Looks really interesting so far, Russ, like I mentioned at Ubercon. I look forward to seeing some more details.

I especially like how the in-game reward/chargen currency is actual currency.

12:11 PM  
Anonymous cawshis said...

Interesting concept, gains. I'd be interested in seeing it in action. Do the players know how much of a pool the GM has? How to keep the game balanced when players are working from so many pools to gain advantages?

I like the statement of intent required to gain an advantage and the distinction between tech advantage and social advantage.
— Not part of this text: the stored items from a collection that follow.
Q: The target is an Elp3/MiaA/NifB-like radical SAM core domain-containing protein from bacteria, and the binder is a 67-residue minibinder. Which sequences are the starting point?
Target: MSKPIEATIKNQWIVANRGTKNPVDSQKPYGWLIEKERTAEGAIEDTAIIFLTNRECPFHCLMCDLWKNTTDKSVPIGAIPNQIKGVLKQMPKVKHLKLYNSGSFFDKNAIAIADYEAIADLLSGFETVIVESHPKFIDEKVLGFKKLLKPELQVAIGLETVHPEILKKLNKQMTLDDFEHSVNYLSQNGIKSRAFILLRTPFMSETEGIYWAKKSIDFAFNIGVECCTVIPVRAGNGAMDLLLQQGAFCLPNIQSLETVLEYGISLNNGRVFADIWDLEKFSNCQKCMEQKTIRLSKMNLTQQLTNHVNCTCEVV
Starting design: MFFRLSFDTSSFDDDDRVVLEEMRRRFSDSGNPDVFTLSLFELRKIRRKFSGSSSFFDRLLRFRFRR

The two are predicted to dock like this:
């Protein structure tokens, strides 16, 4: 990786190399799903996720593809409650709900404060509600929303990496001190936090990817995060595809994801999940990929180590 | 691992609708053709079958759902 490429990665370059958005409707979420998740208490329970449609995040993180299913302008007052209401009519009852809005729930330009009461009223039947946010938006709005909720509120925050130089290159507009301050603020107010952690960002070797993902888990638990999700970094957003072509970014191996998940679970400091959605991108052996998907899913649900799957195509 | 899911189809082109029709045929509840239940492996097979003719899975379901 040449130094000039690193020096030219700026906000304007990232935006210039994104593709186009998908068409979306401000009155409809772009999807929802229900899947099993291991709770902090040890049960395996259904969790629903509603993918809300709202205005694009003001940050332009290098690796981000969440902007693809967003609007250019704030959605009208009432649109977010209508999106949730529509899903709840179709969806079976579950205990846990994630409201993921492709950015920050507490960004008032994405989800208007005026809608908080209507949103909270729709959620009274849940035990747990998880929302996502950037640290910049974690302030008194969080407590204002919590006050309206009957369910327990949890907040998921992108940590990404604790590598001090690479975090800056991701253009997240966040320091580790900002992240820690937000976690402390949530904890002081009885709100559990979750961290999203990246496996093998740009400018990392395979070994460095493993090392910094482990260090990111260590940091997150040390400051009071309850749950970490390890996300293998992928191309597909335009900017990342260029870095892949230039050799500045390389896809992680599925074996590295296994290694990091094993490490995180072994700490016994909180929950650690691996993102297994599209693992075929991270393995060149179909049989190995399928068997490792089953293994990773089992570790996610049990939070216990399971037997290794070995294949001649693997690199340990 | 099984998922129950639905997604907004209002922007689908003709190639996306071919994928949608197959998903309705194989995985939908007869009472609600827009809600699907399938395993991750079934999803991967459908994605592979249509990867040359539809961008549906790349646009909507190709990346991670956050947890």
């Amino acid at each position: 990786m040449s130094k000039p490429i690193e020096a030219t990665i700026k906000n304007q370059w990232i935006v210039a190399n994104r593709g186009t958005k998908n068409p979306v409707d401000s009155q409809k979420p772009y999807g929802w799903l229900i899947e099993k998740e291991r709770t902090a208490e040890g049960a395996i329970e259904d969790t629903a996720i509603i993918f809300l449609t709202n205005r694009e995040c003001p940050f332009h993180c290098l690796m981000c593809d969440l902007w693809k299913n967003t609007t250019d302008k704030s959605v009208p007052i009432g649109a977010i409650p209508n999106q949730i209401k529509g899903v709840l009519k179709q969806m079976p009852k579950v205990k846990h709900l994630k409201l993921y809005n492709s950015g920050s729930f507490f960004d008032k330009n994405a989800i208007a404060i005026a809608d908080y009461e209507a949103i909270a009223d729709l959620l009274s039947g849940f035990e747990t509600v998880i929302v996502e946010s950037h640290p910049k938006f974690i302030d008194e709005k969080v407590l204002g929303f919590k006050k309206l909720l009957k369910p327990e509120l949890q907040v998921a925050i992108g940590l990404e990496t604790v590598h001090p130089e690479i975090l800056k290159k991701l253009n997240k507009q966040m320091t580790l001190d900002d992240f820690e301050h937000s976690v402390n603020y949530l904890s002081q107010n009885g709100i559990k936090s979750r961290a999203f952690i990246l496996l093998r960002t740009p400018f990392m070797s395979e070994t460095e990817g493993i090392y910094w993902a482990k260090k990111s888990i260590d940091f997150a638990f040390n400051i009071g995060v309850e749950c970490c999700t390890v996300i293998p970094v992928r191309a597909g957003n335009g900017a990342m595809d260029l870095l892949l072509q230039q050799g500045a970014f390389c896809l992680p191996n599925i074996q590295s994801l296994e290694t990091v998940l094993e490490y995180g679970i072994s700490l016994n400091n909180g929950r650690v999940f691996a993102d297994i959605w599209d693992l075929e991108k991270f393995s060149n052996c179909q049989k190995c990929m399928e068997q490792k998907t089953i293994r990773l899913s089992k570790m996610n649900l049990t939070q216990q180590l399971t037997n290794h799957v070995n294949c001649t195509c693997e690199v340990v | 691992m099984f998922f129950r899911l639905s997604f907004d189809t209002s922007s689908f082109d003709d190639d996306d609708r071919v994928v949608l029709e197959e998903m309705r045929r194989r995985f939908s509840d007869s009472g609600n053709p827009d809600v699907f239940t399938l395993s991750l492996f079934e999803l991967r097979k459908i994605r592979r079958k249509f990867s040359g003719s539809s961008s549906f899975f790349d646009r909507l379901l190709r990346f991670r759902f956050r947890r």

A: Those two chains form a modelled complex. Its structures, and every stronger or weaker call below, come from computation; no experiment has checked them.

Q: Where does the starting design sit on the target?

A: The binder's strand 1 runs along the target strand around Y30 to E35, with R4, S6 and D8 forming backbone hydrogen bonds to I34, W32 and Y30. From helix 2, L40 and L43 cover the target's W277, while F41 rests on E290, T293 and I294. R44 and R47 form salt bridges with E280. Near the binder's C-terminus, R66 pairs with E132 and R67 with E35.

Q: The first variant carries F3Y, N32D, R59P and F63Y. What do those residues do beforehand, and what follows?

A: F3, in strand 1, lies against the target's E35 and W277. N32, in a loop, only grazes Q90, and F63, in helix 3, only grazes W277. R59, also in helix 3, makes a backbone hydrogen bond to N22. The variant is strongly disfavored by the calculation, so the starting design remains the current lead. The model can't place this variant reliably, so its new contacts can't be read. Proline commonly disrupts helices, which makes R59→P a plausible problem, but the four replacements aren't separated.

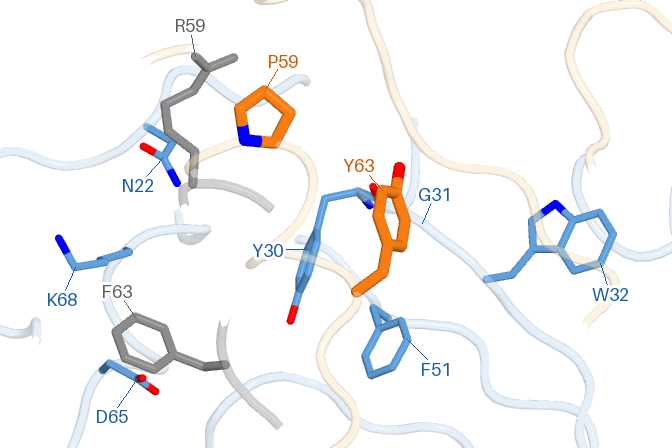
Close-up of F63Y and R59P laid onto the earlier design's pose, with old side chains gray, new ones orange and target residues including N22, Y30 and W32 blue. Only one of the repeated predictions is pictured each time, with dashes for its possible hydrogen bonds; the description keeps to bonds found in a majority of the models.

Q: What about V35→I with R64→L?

I'll be keeping up as you post!

12:19 PM  
Blogger gains said...

Thanks for the comments!

To answer your question, cawshis the GMs pool is actually the price the players will be paid for the job, so they're really earning every penny.

Just how to balance the price of the job is where I'm now stuck. I want them to make a polite profit, but not be unchallenged. Some more math and playtesting may sort that out.

12:33 PM  
Anonymous cawshis said...

Wait. So the pool that the GM uses to purchase advantages in exchanges comes out of the reward money for the hit?

Oh. I think I got it! So like if the hit is worth 50000 dollars, the GM has 50000 dollars for his own pool.

So the pool would have to be adequately big to ensure that the GM can make life moderately challenging for the players...for example. 4 new players start with 10000. The first hit might be a 16k payout. Problem is that then the GM only has 16k to beat the players 40k! It seems unbalanced. Have you tested scenarios at all? I might comprehend it better if I saw the mechnic in action.

For the record, I like auction mechanics...and the simpler the better!

3:37 PM  
Anonymous Anonymous said...

I think the game would be better if stats were bought using out of game money. At least I would GM it then.

5:53 PM  
Blogger Brennan Taylor said...

Cawshis, the amount the players have to spend comes out of their payout, plus they use this money to pay for their between-hits lifestyle, at least that's my understanding. So, they could totally outspend the GM in the first hit, but once they get paid, they have to make do with what's left for their next hit.

Am I right, Russ?

3:04 PM  
Blogger gains said...

Yep, that's about it. The players can expect to get half the value of the job up front, they then have to do the job, challenged by it's full value to collect the rest. They pay an upkeep between games to stay in shape, so if they overspend on the job, they may do the job, but come out so hurt that it ends up costing them.

I'm still juggling numbers, but I'll have some examples and testing soon.